Huge bacteria-eating viruses blur lines between life and non-life

Researchers have recently discovered hundreds of abnormally large bacteriophages that blur the lines between living microbes and machine-like viruses. The size and complexity of these phages are remarkable- as they carry many genes that are normally found within bacteria, and utilize them against their bacterial hosts.

University of California, Berkeley, researchers and their collaborators found these huge phages by searching a large database of DNA that they generated from nearly 30 different Earth environments, ranging from the guts of premature infants and pregnant women to a Tibetan hot spring, a South African bioreactor, hospital rooms, oceans, lakes and deep underground.

Altogether they identified 351 different huge phages, all with genomes four or more times larger than the average genomes of typical viruses that prey on single-celled bacteria.
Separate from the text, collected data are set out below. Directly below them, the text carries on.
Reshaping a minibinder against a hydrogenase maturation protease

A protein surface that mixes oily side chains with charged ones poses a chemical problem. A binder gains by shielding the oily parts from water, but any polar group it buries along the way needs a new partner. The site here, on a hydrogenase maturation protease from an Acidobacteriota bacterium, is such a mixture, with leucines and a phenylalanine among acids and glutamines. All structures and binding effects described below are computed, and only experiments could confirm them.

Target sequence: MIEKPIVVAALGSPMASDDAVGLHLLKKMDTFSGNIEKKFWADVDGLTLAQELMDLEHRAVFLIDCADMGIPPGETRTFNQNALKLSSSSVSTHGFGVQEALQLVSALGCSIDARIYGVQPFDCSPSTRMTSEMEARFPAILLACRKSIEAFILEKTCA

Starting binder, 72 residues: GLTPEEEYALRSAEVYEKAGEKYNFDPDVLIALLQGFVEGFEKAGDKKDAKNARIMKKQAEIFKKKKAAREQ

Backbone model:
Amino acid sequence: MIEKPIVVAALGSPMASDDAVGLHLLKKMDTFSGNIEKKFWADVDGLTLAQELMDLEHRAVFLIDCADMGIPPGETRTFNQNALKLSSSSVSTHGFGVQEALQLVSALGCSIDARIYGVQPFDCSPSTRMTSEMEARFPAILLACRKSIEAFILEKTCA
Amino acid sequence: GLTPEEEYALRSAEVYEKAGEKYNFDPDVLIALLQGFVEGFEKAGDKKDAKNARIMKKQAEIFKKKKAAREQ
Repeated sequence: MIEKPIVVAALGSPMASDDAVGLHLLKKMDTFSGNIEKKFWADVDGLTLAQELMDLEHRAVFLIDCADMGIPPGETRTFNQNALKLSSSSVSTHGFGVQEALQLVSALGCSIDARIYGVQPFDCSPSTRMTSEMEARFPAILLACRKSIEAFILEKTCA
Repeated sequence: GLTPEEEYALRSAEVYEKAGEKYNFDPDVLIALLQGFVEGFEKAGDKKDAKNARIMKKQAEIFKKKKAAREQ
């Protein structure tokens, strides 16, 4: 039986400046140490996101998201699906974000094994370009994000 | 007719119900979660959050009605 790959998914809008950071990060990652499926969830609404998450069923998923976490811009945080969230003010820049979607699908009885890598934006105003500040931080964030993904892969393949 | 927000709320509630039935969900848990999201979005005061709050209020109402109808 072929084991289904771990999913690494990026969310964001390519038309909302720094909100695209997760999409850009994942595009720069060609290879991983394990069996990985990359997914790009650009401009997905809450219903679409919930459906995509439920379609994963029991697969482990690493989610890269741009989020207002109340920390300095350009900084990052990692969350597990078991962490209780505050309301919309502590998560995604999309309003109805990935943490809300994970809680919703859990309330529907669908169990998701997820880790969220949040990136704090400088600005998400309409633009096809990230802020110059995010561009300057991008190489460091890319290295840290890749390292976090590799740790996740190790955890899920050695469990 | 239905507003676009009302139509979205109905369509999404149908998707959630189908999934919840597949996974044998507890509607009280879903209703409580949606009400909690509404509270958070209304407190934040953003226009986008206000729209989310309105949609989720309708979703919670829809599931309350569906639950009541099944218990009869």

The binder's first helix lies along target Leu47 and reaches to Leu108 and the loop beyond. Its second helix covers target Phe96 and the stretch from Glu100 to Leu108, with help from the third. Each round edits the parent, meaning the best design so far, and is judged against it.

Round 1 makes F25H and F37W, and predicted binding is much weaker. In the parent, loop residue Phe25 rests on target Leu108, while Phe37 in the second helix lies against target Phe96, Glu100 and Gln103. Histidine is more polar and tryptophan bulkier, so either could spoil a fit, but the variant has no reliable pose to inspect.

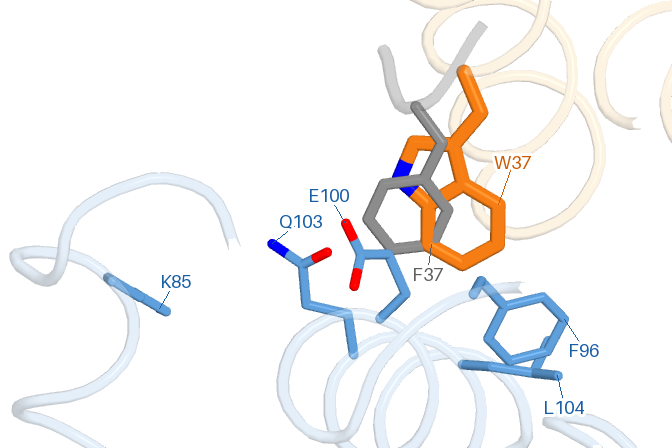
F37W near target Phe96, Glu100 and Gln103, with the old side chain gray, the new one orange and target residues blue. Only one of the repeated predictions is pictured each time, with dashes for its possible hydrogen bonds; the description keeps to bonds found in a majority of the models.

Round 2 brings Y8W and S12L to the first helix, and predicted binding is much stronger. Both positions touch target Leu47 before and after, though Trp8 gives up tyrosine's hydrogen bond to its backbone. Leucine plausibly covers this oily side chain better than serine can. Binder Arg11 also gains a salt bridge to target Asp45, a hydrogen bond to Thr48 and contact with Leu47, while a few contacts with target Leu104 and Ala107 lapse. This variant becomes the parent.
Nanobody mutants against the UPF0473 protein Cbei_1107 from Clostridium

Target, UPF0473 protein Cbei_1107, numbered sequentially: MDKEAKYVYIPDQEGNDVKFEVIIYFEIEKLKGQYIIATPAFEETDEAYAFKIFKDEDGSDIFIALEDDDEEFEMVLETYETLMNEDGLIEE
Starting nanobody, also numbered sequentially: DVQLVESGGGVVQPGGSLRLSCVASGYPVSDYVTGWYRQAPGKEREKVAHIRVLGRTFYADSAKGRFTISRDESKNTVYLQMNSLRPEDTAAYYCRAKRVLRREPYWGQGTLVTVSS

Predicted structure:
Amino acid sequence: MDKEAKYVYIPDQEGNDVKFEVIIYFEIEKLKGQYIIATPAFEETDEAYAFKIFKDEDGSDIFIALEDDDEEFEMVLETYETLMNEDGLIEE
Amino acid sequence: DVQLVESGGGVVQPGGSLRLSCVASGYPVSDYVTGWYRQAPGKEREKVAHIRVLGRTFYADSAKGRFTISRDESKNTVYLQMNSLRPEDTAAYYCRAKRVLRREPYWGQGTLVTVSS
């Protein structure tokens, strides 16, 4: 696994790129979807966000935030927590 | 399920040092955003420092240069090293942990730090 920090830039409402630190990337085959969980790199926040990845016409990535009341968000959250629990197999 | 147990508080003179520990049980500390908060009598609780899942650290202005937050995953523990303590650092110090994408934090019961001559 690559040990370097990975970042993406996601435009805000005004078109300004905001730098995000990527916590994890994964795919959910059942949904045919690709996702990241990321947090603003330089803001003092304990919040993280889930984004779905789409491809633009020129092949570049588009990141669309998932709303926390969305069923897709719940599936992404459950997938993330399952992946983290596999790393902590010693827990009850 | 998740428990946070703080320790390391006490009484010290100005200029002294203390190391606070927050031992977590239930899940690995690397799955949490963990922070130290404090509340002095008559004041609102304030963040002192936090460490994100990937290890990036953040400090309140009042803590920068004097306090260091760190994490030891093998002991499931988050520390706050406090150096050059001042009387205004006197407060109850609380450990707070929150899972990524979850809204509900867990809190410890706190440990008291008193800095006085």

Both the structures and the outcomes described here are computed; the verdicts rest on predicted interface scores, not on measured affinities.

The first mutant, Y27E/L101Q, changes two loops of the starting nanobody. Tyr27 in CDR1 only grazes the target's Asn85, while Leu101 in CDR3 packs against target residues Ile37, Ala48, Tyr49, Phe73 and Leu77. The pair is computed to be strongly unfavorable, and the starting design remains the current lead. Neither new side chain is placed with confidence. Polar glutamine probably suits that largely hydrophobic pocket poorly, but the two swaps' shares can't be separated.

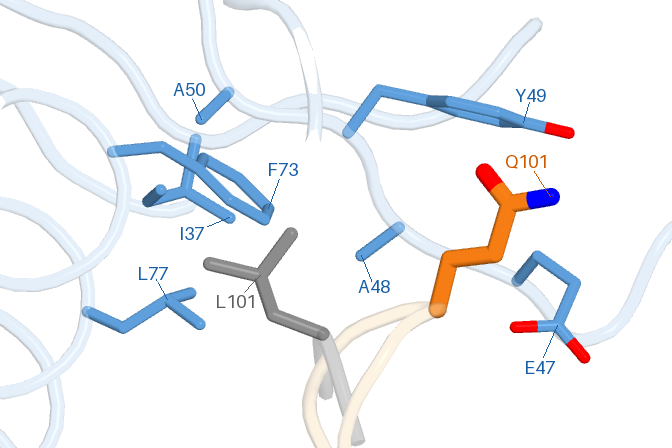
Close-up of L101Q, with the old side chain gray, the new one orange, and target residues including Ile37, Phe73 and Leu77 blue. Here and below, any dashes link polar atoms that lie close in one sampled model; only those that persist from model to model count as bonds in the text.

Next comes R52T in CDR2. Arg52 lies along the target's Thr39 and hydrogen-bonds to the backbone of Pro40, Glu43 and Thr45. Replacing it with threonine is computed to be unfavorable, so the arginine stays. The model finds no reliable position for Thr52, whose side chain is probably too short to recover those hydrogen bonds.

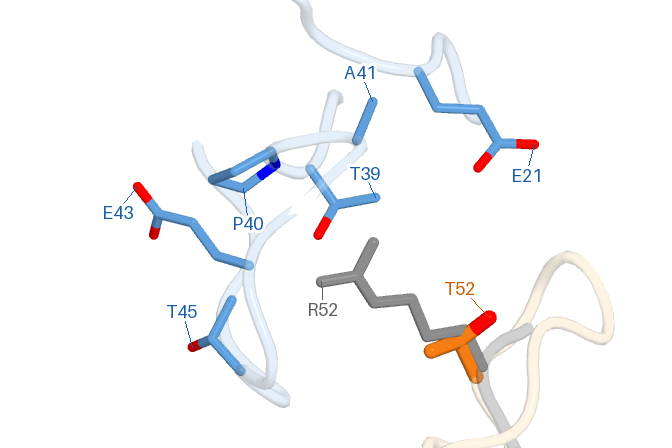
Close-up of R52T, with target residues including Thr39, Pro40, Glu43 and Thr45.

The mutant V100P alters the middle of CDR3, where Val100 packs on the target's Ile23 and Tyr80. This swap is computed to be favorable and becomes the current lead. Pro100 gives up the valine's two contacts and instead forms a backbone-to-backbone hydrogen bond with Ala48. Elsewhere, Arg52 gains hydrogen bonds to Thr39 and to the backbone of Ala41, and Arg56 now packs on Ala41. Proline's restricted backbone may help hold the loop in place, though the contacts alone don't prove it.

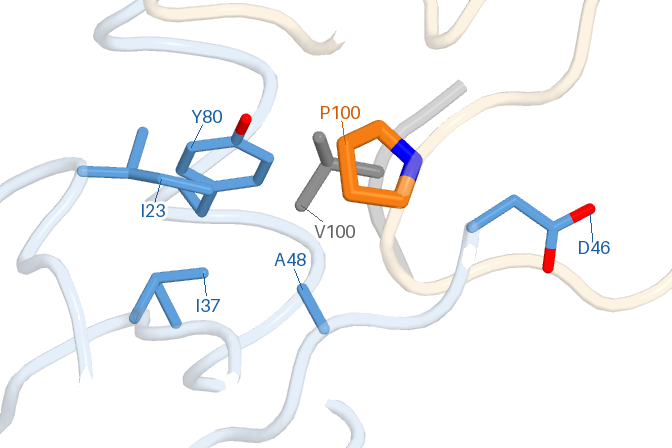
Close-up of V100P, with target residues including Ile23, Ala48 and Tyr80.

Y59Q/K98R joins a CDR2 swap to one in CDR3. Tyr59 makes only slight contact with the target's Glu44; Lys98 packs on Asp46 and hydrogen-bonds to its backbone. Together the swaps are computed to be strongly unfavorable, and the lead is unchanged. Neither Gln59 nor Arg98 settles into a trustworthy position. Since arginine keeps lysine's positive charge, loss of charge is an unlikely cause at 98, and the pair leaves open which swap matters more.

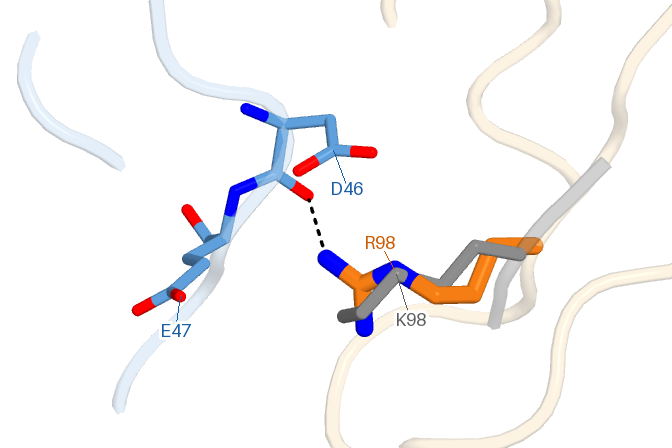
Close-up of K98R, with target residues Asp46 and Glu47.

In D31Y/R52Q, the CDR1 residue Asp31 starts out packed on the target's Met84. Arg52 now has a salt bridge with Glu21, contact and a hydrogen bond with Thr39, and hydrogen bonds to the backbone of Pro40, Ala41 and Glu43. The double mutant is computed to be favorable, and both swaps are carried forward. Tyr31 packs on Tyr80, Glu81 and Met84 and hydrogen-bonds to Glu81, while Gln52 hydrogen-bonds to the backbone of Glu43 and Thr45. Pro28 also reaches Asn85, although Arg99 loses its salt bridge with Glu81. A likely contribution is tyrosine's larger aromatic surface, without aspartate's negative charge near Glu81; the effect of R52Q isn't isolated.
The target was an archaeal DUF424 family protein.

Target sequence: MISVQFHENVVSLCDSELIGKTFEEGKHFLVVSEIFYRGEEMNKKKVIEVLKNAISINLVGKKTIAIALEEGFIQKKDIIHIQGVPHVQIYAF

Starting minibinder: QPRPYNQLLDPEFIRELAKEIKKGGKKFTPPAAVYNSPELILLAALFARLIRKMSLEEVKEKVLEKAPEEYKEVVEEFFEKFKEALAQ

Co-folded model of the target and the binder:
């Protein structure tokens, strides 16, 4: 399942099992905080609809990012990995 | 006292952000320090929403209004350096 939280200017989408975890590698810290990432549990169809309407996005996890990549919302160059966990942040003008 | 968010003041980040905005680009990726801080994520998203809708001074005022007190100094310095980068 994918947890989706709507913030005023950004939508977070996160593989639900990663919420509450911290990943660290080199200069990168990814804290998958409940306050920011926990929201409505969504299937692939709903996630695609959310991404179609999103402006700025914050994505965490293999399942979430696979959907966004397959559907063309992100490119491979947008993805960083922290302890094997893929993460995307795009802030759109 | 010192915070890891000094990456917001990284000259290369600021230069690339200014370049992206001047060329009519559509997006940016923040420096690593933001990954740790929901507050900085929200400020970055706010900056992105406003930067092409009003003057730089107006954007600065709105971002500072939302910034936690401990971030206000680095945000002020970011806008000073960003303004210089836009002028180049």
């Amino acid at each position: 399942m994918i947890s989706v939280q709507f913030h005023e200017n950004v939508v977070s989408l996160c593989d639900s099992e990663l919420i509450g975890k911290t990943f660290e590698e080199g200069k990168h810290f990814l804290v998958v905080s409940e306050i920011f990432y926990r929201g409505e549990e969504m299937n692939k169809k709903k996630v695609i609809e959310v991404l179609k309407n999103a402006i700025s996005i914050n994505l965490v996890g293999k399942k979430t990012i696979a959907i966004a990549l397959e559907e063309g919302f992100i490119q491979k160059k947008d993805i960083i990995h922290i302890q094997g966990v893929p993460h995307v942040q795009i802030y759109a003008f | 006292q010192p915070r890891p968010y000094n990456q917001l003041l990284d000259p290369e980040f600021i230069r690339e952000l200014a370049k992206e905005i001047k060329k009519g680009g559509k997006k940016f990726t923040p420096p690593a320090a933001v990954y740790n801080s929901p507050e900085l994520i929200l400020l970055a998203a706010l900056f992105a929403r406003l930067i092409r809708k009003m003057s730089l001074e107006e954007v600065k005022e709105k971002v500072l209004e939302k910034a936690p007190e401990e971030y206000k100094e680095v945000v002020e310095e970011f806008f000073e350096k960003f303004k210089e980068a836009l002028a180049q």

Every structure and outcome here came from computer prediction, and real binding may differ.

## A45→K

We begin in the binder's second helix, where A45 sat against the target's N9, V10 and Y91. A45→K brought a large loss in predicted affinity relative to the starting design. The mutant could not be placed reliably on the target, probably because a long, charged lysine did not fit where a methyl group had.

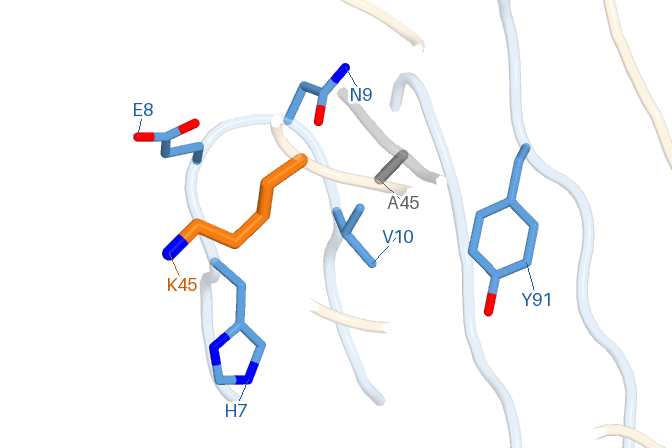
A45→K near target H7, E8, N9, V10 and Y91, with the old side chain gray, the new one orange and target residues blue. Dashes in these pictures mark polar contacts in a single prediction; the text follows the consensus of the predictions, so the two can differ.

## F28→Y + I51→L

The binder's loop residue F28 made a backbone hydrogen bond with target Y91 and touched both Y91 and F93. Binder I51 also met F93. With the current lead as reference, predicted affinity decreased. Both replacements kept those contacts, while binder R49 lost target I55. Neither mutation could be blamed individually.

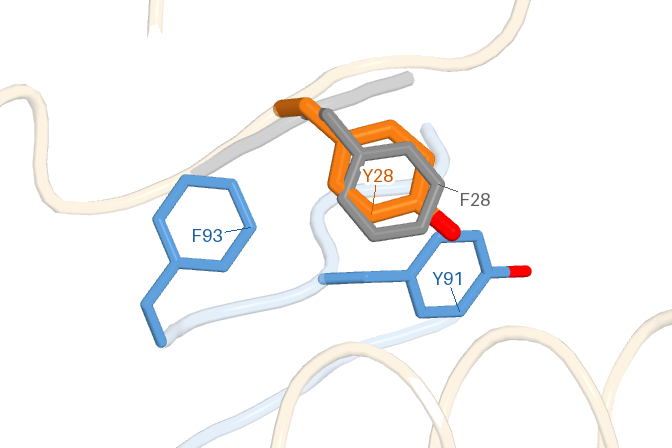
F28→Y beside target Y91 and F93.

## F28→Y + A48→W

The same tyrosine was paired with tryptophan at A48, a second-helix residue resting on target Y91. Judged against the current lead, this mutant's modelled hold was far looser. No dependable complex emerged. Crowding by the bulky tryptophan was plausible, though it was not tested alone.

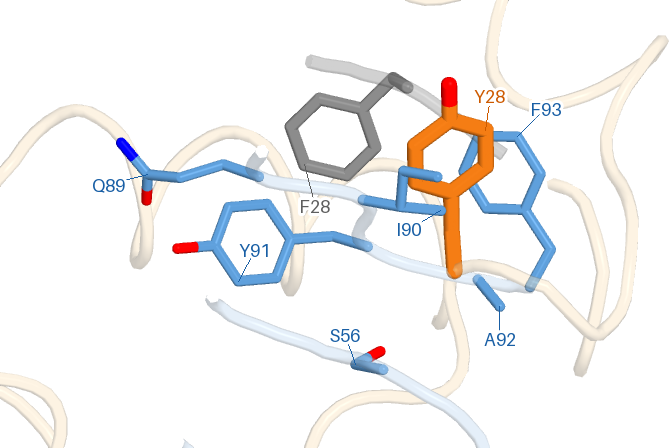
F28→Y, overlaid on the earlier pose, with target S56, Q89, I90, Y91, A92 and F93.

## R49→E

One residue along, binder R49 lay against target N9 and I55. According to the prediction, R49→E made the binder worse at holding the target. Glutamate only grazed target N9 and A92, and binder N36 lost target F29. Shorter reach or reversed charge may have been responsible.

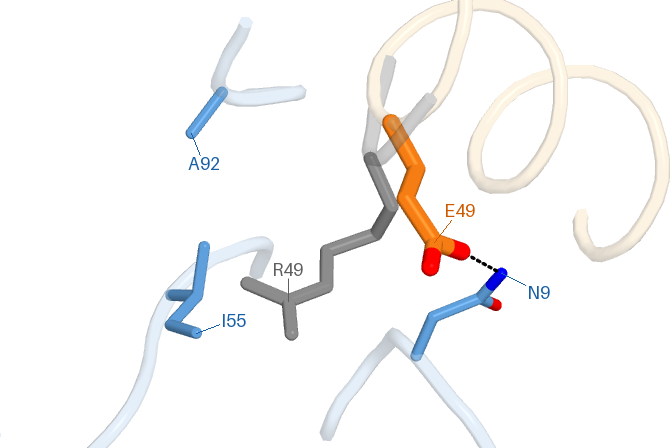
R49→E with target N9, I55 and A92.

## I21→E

Among these is the largest bacteriophage discovered to date: Its genome, 735,000 base-pairs long, is nearly 15 times larger than the average phage. This largest known phage genome is much larger than the genomes of many bacteria.

“We are exploring Earth’s microbiomes, and sometimes unexpected things turn up. These viruses of bacteria are a part of biology, of replicating entities, that we know very little about,” said Jill Banfield, a UC Berkeley professor of earth and planetary science and of environmental science, policy and management, and senior author of a paper about the findings appearing Feb 12 in the journal Nature. “These huge phages bridge the gap between non-living bacteriophages, on the one hand, and bacteria and Archaea. There definitely seem to be successful strategies of existence that are hybrids between what we think of as traditional viruses and traditional living organisms.”

Ironically, within the DNA that these huge phages carry around are parts of the CRISPR system that bacteria use to fight viruses. It’s likely that once these phages inject their DNA into bacteria, the viral CRISPR system augments the CRISPR system of the host bacteria, probably mostly to target other viruses.

“It is fascinating how these phages have repurposed this system we thought of as bacterial or archaeal to use for their own benefit against their competition, to fuel warfare between these viruses,” said UC Berkeley graduate student Basem Al-Shayeb. Al-Shayeb and research associate Rohan Sachdeva are co-first authors of the Nature paper.